══ Source material ══

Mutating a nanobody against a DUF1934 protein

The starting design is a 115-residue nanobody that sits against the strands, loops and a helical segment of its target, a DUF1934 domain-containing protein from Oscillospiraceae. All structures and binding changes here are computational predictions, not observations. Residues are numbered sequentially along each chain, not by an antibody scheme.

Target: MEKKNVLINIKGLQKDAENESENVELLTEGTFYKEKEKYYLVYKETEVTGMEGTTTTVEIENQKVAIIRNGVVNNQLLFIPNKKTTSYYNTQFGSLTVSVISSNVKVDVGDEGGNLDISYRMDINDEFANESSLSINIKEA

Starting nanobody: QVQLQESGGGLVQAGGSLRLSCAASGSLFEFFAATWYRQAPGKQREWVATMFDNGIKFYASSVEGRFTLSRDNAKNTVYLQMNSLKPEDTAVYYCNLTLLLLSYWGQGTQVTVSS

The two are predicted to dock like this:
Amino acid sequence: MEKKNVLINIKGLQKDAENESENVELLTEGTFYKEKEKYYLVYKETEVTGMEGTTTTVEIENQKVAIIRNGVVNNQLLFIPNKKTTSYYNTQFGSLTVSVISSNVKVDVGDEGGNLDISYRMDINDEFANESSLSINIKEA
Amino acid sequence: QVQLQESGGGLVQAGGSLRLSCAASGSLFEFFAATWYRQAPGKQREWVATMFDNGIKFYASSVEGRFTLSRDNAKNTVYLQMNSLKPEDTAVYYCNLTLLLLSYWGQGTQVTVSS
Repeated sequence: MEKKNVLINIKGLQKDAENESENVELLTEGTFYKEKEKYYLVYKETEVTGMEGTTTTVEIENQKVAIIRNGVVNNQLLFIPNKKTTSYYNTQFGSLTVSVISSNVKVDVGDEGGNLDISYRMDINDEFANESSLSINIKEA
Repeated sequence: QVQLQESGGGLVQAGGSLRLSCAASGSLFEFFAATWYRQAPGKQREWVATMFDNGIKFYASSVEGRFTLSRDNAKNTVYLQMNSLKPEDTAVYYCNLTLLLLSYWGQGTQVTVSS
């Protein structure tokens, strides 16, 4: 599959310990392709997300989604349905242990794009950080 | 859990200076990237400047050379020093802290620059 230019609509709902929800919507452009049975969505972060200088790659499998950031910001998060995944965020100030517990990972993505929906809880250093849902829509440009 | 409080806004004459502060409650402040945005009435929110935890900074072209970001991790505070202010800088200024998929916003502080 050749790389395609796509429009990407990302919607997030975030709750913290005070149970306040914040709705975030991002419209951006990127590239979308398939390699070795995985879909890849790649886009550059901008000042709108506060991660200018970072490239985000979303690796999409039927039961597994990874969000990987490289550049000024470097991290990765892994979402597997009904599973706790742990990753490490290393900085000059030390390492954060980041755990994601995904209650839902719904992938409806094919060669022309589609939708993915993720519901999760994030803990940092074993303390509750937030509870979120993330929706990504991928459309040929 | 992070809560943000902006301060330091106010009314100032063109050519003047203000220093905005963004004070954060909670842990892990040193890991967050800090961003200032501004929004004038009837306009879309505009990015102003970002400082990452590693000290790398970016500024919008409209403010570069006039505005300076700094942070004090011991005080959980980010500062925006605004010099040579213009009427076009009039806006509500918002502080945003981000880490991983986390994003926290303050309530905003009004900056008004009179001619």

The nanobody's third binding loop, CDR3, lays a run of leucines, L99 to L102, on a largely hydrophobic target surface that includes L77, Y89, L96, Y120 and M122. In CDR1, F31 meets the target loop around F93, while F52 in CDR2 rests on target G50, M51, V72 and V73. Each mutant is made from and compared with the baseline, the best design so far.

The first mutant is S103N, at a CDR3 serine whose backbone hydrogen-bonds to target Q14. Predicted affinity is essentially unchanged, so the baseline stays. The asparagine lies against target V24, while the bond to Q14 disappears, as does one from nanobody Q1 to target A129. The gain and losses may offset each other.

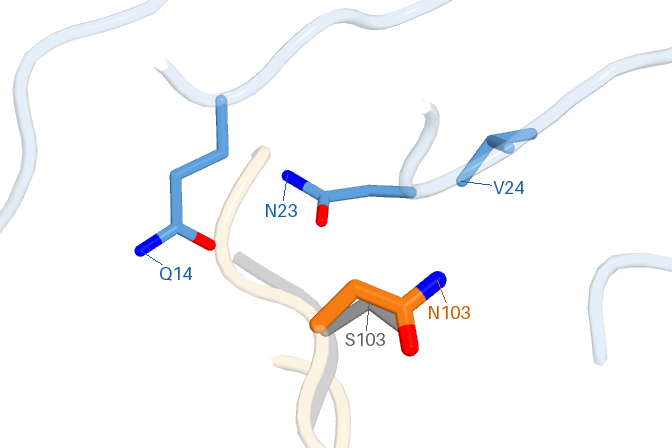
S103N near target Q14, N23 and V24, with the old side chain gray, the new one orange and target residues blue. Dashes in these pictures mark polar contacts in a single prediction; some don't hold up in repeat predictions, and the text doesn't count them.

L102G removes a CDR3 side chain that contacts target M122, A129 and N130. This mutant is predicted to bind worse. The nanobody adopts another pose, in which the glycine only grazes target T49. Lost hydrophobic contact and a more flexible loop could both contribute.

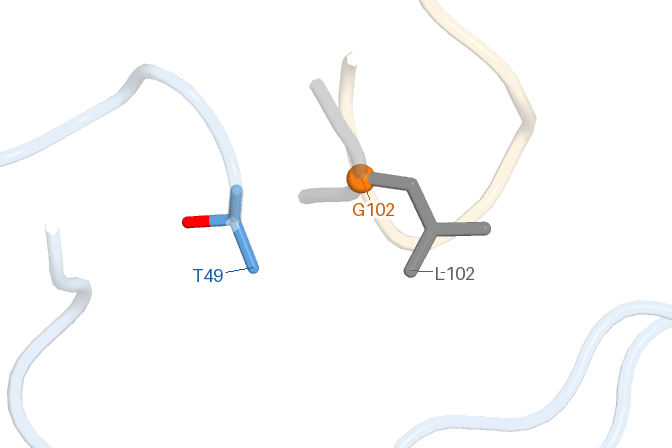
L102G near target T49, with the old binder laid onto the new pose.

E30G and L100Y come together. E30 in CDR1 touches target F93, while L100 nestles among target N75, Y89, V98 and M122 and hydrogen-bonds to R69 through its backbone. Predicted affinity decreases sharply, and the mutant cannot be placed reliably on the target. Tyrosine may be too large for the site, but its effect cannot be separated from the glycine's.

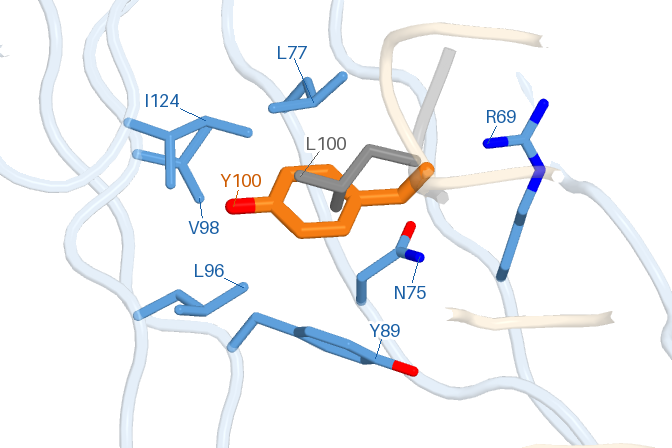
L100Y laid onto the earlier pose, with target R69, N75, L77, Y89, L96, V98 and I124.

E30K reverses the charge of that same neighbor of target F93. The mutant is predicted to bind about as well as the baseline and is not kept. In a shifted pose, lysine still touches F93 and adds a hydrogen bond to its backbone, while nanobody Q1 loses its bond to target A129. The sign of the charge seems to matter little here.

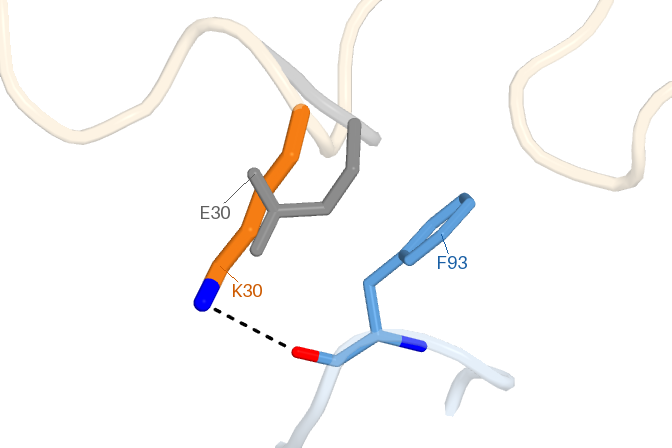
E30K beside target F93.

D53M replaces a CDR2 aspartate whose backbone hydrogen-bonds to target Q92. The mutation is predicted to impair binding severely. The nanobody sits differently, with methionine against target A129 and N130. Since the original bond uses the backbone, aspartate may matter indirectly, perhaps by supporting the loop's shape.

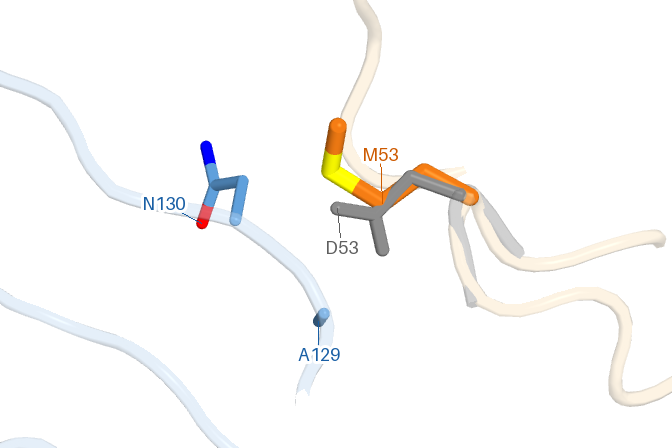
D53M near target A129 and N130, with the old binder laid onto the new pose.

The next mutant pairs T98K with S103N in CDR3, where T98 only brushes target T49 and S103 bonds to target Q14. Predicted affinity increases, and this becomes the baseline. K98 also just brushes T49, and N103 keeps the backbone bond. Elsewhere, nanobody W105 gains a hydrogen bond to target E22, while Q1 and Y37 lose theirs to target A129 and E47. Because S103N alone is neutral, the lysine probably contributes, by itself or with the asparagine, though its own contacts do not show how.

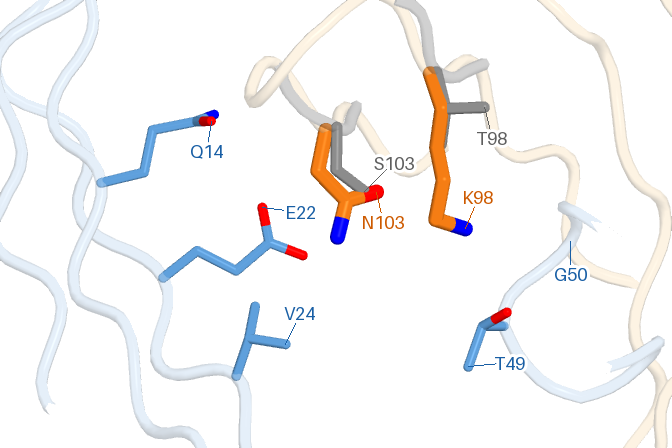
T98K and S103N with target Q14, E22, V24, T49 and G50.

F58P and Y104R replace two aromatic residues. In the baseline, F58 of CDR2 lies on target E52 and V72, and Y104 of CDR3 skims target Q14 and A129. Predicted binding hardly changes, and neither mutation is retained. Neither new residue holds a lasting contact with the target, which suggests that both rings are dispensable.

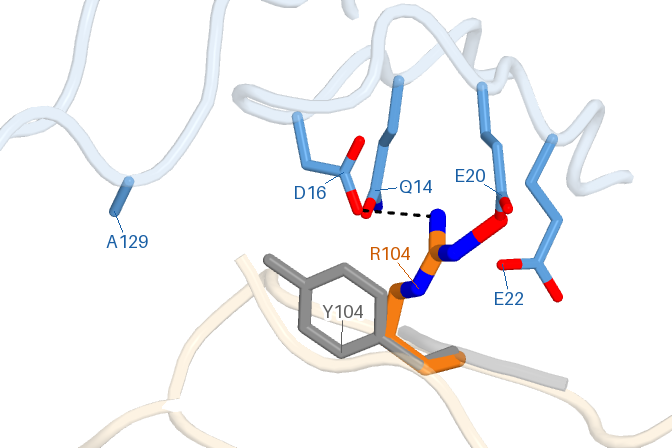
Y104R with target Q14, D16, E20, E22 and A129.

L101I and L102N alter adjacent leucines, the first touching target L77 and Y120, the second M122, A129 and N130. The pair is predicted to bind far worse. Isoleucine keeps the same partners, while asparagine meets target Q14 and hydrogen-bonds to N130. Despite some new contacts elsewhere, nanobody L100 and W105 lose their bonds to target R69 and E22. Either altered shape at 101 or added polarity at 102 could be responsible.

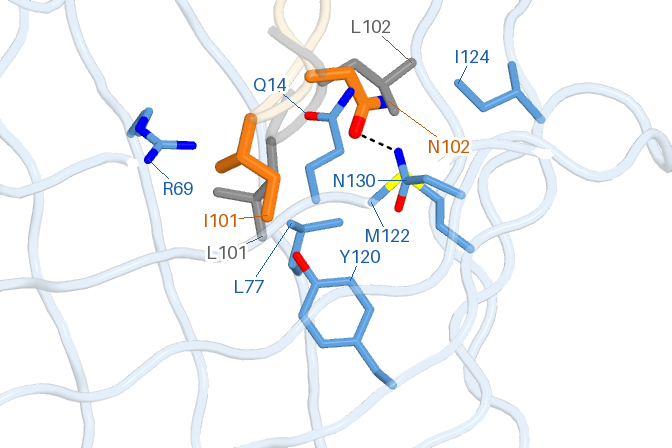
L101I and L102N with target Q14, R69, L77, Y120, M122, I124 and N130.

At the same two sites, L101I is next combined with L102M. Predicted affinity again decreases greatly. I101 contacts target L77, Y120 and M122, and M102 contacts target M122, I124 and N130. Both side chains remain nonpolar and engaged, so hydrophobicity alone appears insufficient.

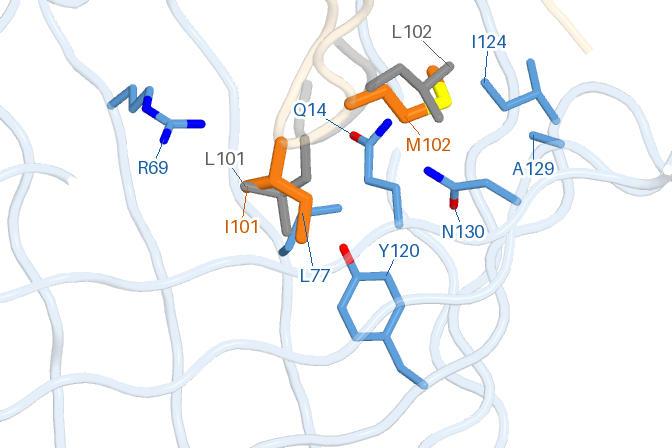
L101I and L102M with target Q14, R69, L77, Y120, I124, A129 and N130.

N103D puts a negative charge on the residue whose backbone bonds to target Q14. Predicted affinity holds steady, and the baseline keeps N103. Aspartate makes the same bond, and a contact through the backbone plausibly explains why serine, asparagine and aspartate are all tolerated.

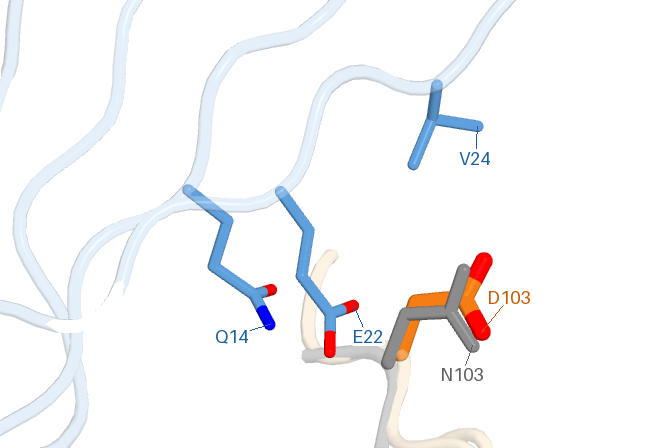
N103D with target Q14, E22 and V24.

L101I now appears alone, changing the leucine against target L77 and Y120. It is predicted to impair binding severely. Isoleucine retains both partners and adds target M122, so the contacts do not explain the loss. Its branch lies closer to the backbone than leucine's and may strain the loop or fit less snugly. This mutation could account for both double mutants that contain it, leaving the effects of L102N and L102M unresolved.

═══

> Problem to work on
The stretch of entries above that starts with the line containing "T98K and S103N" and goes on through the line containing "F58P and Y104R" is to be transcribed exactly, and no other line is to be transcribed.

> Result
T98K and S103N with target Q14, E22, V24, T49 and G50.

F58P and Y104R replace two aromatic residues. In the baseline, F58 of CDR2 lies on target E52 and V72, and Y104 of CDR3 skims target Q14 and A129. Predicted binding hardly changes, and neither mutation is retained. Neither new residue holds a lasting contact with the target, which suggests that both rings are dispensable.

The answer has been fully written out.